*** Information shown Section Begins ***

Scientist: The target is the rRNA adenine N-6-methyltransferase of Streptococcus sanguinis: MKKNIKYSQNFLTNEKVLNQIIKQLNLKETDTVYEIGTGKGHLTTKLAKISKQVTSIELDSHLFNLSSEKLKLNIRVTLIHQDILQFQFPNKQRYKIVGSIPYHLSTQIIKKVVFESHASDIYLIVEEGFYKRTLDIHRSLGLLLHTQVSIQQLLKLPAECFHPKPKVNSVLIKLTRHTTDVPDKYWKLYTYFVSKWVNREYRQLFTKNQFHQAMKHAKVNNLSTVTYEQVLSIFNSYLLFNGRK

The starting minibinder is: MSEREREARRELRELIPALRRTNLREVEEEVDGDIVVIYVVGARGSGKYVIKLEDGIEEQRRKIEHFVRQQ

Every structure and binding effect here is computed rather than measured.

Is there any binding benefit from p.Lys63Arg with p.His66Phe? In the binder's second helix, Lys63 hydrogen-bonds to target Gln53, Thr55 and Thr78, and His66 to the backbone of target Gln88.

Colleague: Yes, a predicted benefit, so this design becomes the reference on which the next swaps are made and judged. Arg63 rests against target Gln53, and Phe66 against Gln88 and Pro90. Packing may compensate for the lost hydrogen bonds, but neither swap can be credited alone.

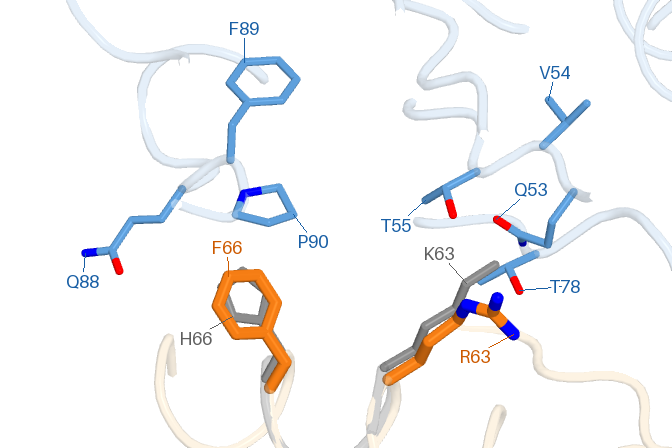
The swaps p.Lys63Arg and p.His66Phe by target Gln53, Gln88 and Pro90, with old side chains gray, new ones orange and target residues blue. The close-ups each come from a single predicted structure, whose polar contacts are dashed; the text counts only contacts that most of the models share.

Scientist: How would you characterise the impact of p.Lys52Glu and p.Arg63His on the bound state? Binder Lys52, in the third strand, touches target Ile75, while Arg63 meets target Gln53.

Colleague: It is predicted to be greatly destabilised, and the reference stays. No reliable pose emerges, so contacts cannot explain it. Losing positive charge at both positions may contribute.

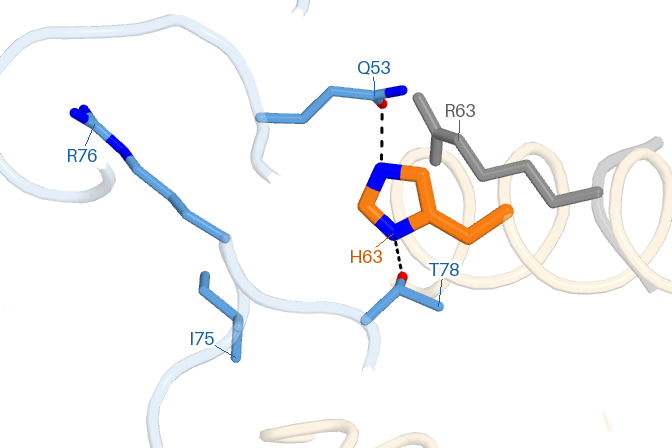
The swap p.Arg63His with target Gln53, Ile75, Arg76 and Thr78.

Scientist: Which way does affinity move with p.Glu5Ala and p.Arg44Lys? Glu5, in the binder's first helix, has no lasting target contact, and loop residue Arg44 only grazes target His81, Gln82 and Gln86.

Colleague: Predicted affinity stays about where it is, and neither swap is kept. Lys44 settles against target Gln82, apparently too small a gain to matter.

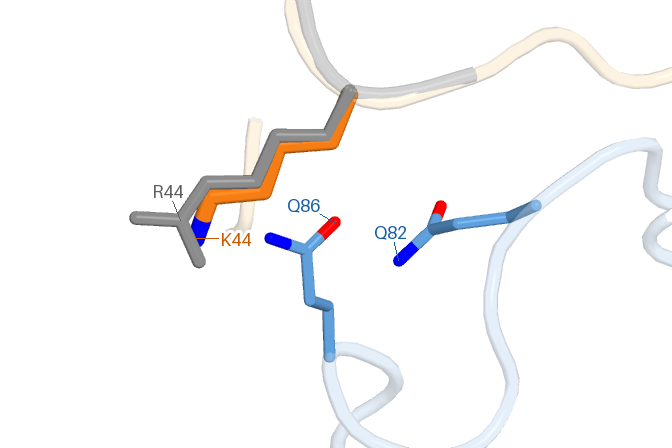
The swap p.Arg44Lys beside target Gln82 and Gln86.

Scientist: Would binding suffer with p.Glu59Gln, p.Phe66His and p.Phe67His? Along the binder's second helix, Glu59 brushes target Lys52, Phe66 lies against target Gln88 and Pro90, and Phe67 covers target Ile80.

*** Information shown Section Ends ***

▶ [What the task requires] The expected answer is an exact copy of the lines from the one containing "Colleague: It is" through the last line of the entries above, both included, without pictures.

▶ [Response to the exercise]
Colleague: It is predicted to be greatly destabilised, and the reference stays. No reliable pose emerges, so contacts cannot explain it. Losing positive charge at both positions may contribute.

The swap p.Arg63His with target Gln53, Ile75, Arg76 and Thr78.

Scientist: Which way does affinity move with p.Glu5Ala and p.Arg44Lys? Glu5, in the binder's first helix, has no lasting target contact, and loop residue Arg44 only grazes target His81, Gln82 and Gln86.

Colleague: Predicted affinity stays about where it is, and neither swap is kept. Lys44 settles against target Gln82, apparently too small a gain to matter.

The swap p.Arg44Lys beside target Gln82 and Gln86.

Scientist: Would binding suffer with p.Glu59Gln, p.Phe66His and p.Phe67His? Along the binder's second helix, Glu59 brushes target Lys52, Phe66 lies against target Gln88 and Pro90, and Phe67 covers target Ile80.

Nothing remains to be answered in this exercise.